109-year-old Daughter of Slave Casts Vote for Obama
by January 20, Tue Oct 28, 2008 at 05:52:12 PM EDT
How far we've come in a single lifetime.
Amanda Jones, 109, the daughter of a man born into slavery, has lived a life long enough to touch three centuries. And after voting consistently as a Democrat for 70 years, she has voted early for the country's first black presidential nominee.
The middle child of 13, Jones, who is African American, is part of a family that has lived in Republican-leaning Bastrop County for five generations. The family has remained a fixture in Cedar Creek and other parts of the county, even when its members had to eat at segregated barbecue dives and walk through the back door while white customers walked through the front, said Amanda Jones' 68-year-old daughter, Joyce Jones.

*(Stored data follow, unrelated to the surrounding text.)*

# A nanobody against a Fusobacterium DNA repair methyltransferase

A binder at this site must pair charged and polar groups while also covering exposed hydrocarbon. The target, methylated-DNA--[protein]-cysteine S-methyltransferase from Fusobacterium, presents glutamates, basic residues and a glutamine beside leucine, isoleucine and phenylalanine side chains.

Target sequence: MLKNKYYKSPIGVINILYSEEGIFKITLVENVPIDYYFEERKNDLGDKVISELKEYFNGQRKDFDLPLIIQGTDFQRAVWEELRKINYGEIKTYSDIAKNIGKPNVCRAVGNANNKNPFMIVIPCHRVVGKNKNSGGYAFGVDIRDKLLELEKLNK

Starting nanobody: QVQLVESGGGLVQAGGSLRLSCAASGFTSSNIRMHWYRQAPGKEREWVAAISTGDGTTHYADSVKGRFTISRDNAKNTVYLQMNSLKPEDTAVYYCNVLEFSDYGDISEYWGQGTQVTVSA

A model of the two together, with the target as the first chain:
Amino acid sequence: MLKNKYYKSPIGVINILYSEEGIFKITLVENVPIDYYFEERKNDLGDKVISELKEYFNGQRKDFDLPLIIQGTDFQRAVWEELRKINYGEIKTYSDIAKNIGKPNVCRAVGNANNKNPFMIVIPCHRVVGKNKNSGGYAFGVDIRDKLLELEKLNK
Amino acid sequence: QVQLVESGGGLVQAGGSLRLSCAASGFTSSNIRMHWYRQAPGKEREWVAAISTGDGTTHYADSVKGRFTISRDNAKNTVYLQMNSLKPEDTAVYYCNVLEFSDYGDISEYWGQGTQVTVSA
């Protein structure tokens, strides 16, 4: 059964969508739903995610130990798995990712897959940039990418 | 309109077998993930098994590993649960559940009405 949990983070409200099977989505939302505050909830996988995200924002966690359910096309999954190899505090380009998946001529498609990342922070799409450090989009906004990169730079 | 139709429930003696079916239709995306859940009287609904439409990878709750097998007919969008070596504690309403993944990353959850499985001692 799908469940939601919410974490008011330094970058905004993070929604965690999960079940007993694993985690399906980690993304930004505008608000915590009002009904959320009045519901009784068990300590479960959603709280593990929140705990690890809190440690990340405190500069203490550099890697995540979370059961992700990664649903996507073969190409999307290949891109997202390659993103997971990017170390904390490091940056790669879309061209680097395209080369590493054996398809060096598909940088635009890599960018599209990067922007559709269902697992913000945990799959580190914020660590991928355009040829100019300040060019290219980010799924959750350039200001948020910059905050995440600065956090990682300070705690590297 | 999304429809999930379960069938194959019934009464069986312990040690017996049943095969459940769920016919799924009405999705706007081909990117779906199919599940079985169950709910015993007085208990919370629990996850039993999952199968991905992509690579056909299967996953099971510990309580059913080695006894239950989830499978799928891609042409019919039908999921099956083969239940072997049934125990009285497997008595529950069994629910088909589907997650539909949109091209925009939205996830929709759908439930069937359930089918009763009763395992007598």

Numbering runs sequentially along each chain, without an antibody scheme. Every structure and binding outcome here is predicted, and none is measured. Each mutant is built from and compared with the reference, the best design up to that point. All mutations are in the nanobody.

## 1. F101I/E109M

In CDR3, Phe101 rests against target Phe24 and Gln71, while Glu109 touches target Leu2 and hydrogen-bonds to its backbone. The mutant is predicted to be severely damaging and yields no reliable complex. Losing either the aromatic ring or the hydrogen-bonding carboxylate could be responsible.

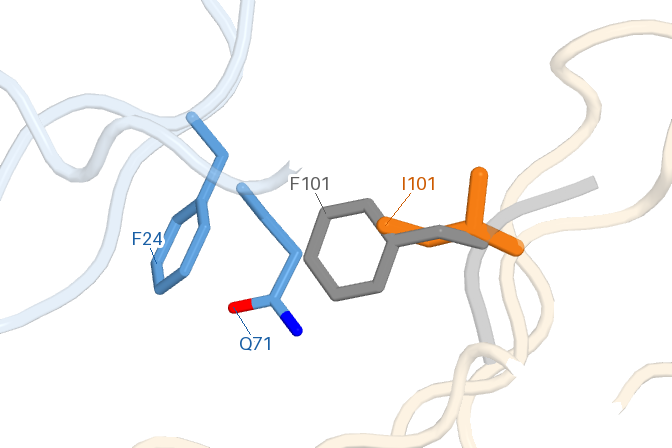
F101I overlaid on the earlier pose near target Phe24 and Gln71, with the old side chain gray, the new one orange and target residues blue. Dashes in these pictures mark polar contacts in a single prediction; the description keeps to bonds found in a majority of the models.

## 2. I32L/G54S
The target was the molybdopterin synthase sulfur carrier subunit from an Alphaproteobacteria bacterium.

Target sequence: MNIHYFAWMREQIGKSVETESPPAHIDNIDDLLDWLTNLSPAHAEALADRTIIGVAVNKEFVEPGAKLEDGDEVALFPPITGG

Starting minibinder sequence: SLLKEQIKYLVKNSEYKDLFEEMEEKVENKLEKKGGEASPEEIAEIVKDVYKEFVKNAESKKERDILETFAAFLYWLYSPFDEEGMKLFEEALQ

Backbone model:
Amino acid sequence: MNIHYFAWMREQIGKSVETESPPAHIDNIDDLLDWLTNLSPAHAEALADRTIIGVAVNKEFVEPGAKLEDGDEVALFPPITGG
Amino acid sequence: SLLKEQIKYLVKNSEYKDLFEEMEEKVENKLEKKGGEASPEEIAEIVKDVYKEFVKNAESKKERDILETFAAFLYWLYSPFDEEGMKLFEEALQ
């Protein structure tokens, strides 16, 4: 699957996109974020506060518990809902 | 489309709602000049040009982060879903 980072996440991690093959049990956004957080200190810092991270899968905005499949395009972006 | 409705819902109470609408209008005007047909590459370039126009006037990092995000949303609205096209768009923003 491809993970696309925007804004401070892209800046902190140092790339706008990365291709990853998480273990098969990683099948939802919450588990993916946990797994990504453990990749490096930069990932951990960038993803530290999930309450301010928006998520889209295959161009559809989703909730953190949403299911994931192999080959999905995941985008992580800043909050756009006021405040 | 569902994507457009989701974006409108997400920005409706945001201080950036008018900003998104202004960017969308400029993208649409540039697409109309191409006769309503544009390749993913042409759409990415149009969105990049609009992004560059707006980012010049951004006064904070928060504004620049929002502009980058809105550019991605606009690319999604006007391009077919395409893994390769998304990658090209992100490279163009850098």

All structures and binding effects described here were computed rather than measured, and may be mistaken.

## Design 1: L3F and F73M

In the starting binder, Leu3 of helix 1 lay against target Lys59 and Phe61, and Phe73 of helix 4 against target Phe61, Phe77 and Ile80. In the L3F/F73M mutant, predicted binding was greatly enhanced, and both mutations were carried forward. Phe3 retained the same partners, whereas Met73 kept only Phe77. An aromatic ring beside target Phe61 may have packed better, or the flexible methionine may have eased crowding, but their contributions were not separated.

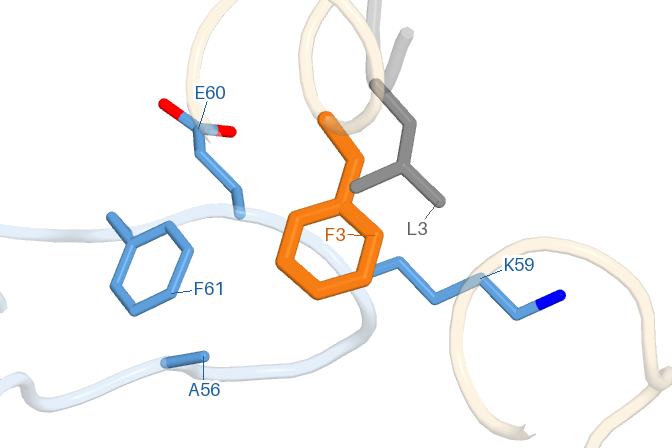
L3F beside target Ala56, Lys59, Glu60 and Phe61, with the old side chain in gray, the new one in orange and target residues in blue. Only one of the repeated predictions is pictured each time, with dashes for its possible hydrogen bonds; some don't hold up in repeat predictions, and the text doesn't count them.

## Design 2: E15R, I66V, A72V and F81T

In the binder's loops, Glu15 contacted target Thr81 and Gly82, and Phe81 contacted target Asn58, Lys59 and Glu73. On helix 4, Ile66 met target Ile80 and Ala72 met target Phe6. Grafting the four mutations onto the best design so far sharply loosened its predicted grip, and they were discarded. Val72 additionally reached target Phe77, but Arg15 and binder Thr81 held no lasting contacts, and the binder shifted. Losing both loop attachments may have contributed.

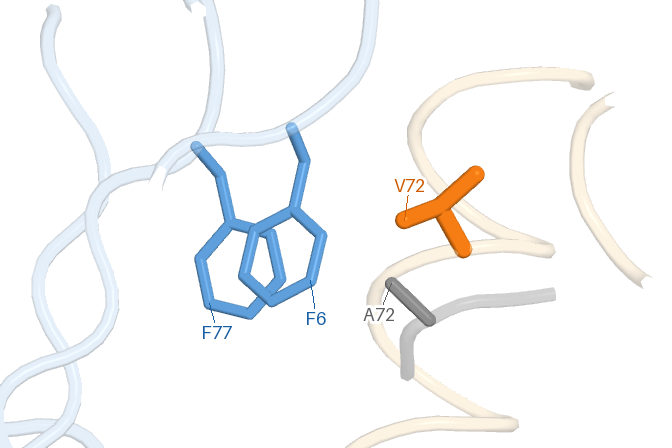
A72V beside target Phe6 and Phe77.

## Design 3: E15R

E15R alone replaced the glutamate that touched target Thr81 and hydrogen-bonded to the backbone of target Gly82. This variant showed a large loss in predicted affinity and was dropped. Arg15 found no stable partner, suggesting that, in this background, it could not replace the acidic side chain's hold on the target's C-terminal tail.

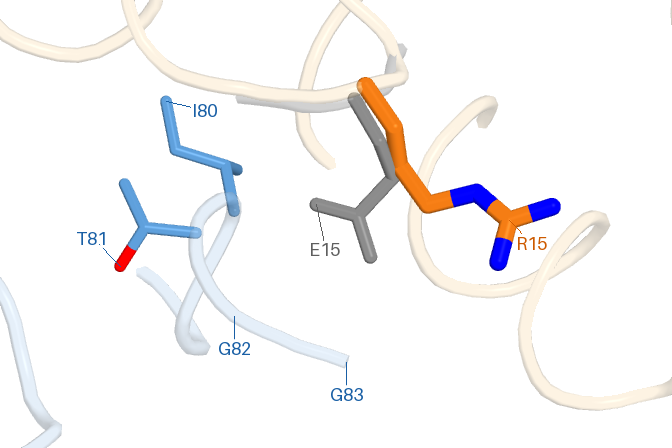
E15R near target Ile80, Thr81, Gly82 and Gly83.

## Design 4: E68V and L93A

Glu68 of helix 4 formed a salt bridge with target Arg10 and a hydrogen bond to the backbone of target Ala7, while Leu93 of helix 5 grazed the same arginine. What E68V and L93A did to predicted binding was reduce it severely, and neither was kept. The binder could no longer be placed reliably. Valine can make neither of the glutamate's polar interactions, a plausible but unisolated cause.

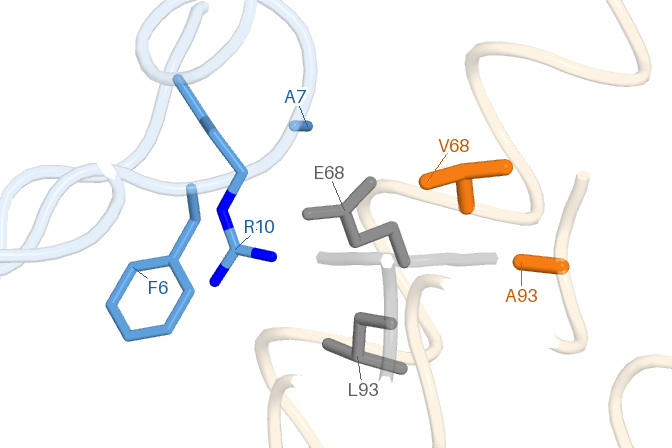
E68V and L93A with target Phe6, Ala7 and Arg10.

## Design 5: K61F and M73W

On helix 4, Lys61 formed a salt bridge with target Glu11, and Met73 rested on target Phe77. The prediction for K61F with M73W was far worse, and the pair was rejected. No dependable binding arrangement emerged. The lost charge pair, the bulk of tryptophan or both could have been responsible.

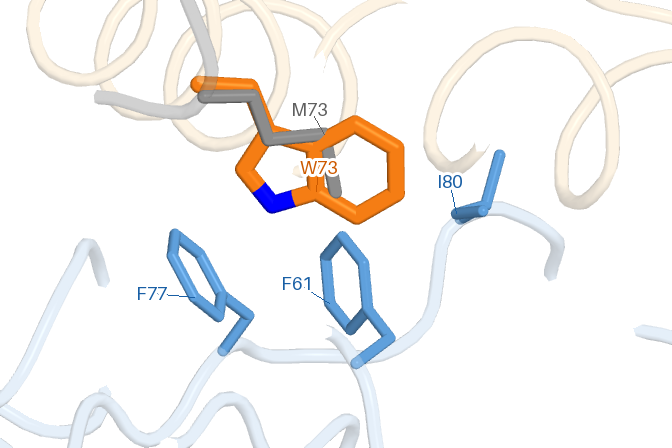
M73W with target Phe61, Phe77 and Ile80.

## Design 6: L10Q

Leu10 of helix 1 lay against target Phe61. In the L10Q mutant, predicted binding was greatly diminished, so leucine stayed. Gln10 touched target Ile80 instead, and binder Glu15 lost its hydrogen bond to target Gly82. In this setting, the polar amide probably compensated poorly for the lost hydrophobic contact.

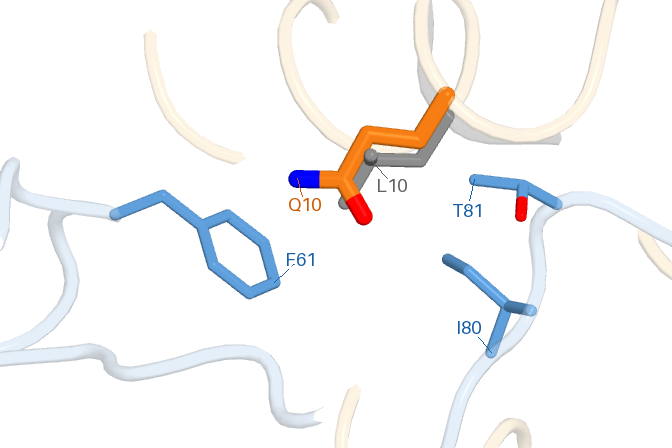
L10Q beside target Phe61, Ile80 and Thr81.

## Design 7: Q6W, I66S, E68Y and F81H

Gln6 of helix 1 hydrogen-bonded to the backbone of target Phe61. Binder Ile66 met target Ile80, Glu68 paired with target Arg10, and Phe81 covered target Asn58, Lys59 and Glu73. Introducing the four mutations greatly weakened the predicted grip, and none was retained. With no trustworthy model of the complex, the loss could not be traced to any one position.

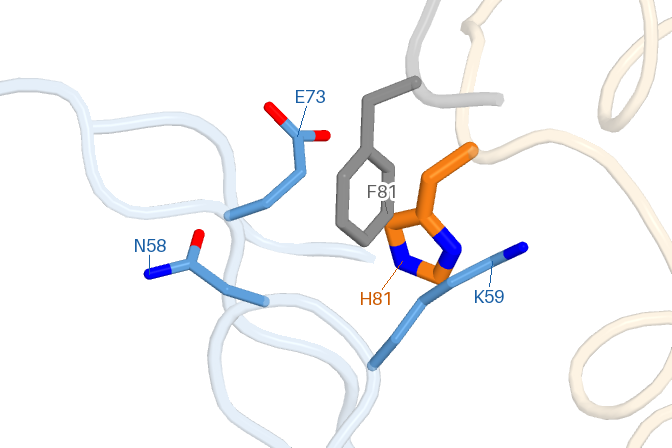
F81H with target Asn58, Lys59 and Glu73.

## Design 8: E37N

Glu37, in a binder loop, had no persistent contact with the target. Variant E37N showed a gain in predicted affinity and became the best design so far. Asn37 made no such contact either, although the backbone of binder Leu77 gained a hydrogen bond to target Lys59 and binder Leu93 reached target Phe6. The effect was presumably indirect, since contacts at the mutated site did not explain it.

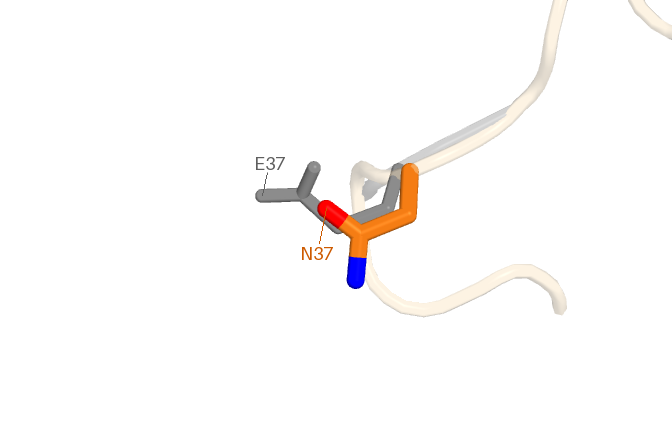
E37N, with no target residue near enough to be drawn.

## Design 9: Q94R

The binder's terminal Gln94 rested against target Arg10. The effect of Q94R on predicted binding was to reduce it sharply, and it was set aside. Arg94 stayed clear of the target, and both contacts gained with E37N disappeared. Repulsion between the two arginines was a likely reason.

Amanda Jones, a delicate, thin woman wearing golden-rimmed glasses, giggled as the family discussed this year's presidential election. She is too weak to go the polls, so two of her 10 children -- Eloise Baker, 75, and Joyce Jones -- helped her fill out a mail-in ballot for Barack Obama, Baker said. "I feel good about voting for him," Amanda Jones said.
Jones' father herded sheep as a slave until he was 12, according to the family, and once he was freed, he was a farmer who raised cows, hogs and turkeys on land he owned. Her mother was born right after the Emancipation Proclamation was signed, Joyce Jones said. The family owned more than 100 acres of land in Cedar Creek at one point, she said.
Amanda Jones' father urged her to exercise her right to vote, despite discriminatory practices at the polls and poll taxes meant to keep black and poor people from voting. Those practices were outlawed for federal elections with the 24th Amendment in 1964, but not for state and local races in Texas until 1966.
Amanda Jones says she cast her first presidential vote for Franklin Roosevelt, but she doesn't recall which of his four terms that was. When she did vote, she paid a poll tax, her daughters said. That she is able, for the first time, to vote for a black presidential nominee for free fills her with joy, Jones said.
One of Amanda Jones' 33 grandchildren, Brenda Baker, 44, said the family is moved by the election's significance to the matriarch.
"It's awesome to me that we have such a pillar of our family still with us," Baker said. "It's awesome to see what she's done, and all her hard work, and to see that she may be able to see the results of all that hard work" if Obama is elected, she said.